Le récent accord prévoyant un accès contrôlé aux génériques dans un nombre limité de pays ne va pas assez loin.

Alors que le brevet principal de 20 ans de Johnson & Johnson (J&J) sur la bédaquiline, un médicament essentiel et salvateur contre la tuberculose résistante, expire aujourd’hui dans la majorité des pays, dont l’Inde, Médecins Sans Frontières (MSF) réitère son appel au groupe pharmaceutique américain. MSF demande à J&J d’annoncer publiquement qu’il n’appliquera aucun brevet « secondaire » pour ce médicament dans les pays où le fardeau de la tuberculose est élevé. MSF demande également à J&J de retirer et d’abandonner toutes les demandes de brevets secondaires en cours pour ce médicament essentiel partout dans le monde. MSF demande en outre à J&J de s’engager à n’intenter aucune action en justice contre un fabricant de génériques qui exporterait des versions génériques de la bédaquiline vers ou à partir de pays où la tuberculose est très répandue et où il existe des brevets secondaires sur le médicament.

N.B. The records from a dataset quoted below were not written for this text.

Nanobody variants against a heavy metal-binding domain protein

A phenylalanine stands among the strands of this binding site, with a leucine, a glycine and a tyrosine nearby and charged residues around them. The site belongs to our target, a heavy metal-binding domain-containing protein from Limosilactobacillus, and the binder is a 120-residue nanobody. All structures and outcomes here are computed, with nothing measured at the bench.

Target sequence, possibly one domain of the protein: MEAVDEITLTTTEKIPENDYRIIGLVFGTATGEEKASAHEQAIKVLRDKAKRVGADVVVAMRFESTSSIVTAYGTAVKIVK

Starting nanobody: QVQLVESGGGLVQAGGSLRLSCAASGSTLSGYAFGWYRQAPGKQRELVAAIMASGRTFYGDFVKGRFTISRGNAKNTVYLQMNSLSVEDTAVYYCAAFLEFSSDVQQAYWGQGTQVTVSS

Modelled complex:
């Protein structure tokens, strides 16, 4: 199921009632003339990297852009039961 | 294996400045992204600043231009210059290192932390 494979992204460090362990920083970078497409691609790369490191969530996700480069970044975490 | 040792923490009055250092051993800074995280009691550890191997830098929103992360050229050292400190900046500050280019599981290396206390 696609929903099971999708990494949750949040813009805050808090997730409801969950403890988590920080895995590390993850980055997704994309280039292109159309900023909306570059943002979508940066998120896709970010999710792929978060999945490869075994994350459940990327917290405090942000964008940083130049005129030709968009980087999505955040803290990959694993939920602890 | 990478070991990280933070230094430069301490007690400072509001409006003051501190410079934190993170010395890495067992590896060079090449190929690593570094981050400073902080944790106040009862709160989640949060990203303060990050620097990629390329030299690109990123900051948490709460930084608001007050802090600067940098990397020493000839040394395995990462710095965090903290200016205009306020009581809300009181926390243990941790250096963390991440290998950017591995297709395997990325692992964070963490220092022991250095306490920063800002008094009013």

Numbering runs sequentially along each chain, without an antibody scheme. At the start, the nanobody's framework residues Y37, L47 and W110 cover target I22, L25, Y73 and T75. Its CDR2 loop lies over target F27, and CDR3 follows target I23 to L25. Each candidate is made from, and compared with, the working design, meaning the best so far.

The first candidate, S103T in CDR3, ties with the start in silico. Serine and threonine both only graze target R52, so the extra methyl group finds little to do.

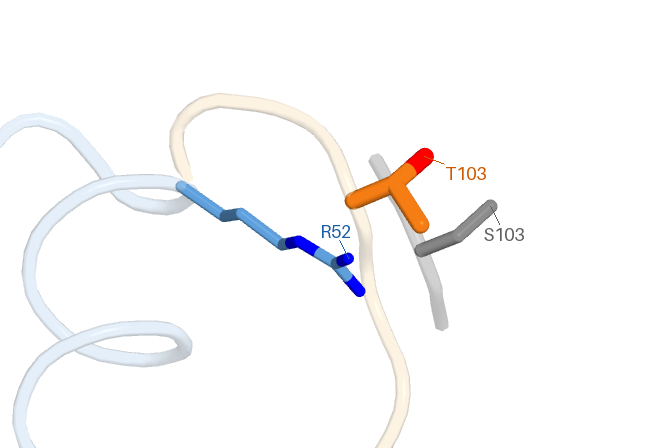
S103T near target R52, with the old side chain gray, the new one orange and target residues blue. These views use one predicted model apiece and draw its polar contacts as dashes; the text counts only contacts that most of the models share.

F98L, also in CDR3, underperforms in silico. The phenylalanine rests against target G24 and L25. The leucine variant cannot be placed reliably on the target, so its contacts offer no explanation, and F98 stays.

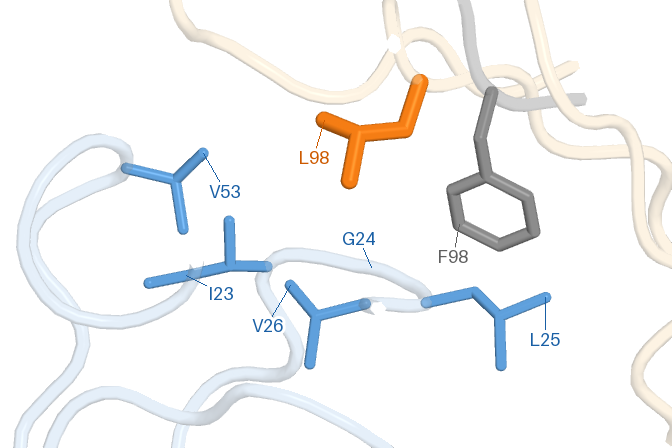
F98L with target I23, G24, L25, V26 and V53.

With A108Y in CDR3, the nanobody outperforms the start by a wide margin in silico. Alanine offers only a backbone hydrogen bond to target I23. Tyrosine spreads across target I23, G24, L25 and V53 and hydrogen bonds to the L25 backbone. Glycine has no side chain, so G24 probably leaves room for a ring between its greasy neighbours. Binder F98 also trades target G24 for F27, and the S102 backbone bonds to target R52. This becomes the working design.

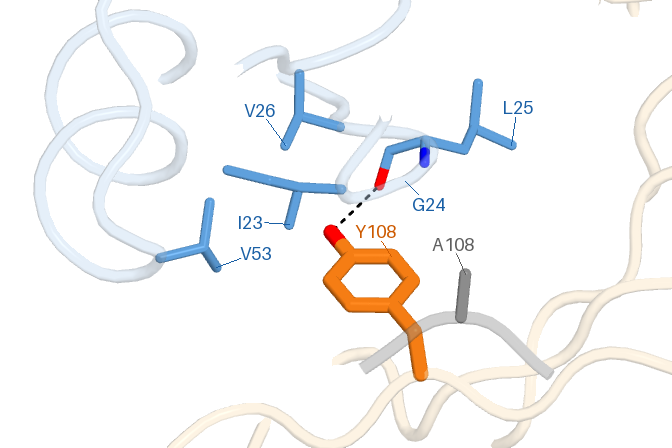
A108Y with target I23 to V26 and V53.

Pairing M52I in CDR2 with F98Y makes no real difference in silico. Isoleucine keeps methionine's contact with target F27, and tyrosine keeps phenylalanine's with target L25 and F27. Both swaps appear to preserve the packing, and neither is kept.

L’entreprise devrait rendre cette annonce publique d’ici le sommet des Nations Unies sur la tuberculose qui se tiendra à New York en septembre.

L’annonce faite la semaine dernière par le Stop TB Partnership/Global Drug Facility (GDF) au sujet d’un accord avec J&J visant à accroître l’accès à des versions génériques abordables de la bédaquiline n’offre qu’une solution partielle au problème de l’accès. En effet, l’accord exclut de nombreux pays où la prévalence de la tuberculose est élevée, principalement en Europe de l’Est et en Asie centrale (EOCA).

« Le fait de pouvoir proposer la bédaquiline aux personnes atteintes de tuberculose résistante aux médicaments a constitué une révolution dans le traitement de cette maladie mortelle. Cela a contribué à réduire significativement de la durée du traitement, le nombre de comprimés nécessaires et les effets secondaires, et à améliorer l’observance et la réponse au traitement », explique le Dr Zulfiya Dusmatova, qui travaille avec MSF auprès des personnes atteintes de tuberculose au Tadjikistan. « Il serait exaspérant que les pays d’Europe de l’Est et d’Asie centrale, qui sont parmi les plus touchés par la tuberculose pharmacorésistante, soient injustement exclus de cet accord. Cela priverait ainsi d’accès aux génériques des personnes qui pourraient avoir besoin d’un traitement de toute urgence. Au lieu de proposer une solution partielle, nous demandons à J&J d’annoncer immédiatement qu’il abandonnera, retirera et n’appliquera aucun brevet secondaire sur la bédaquiline dans tous les pays où le fardeau de la tuberculose est élevé, pour que plus de vies puissent dès maintenant être sauvées. »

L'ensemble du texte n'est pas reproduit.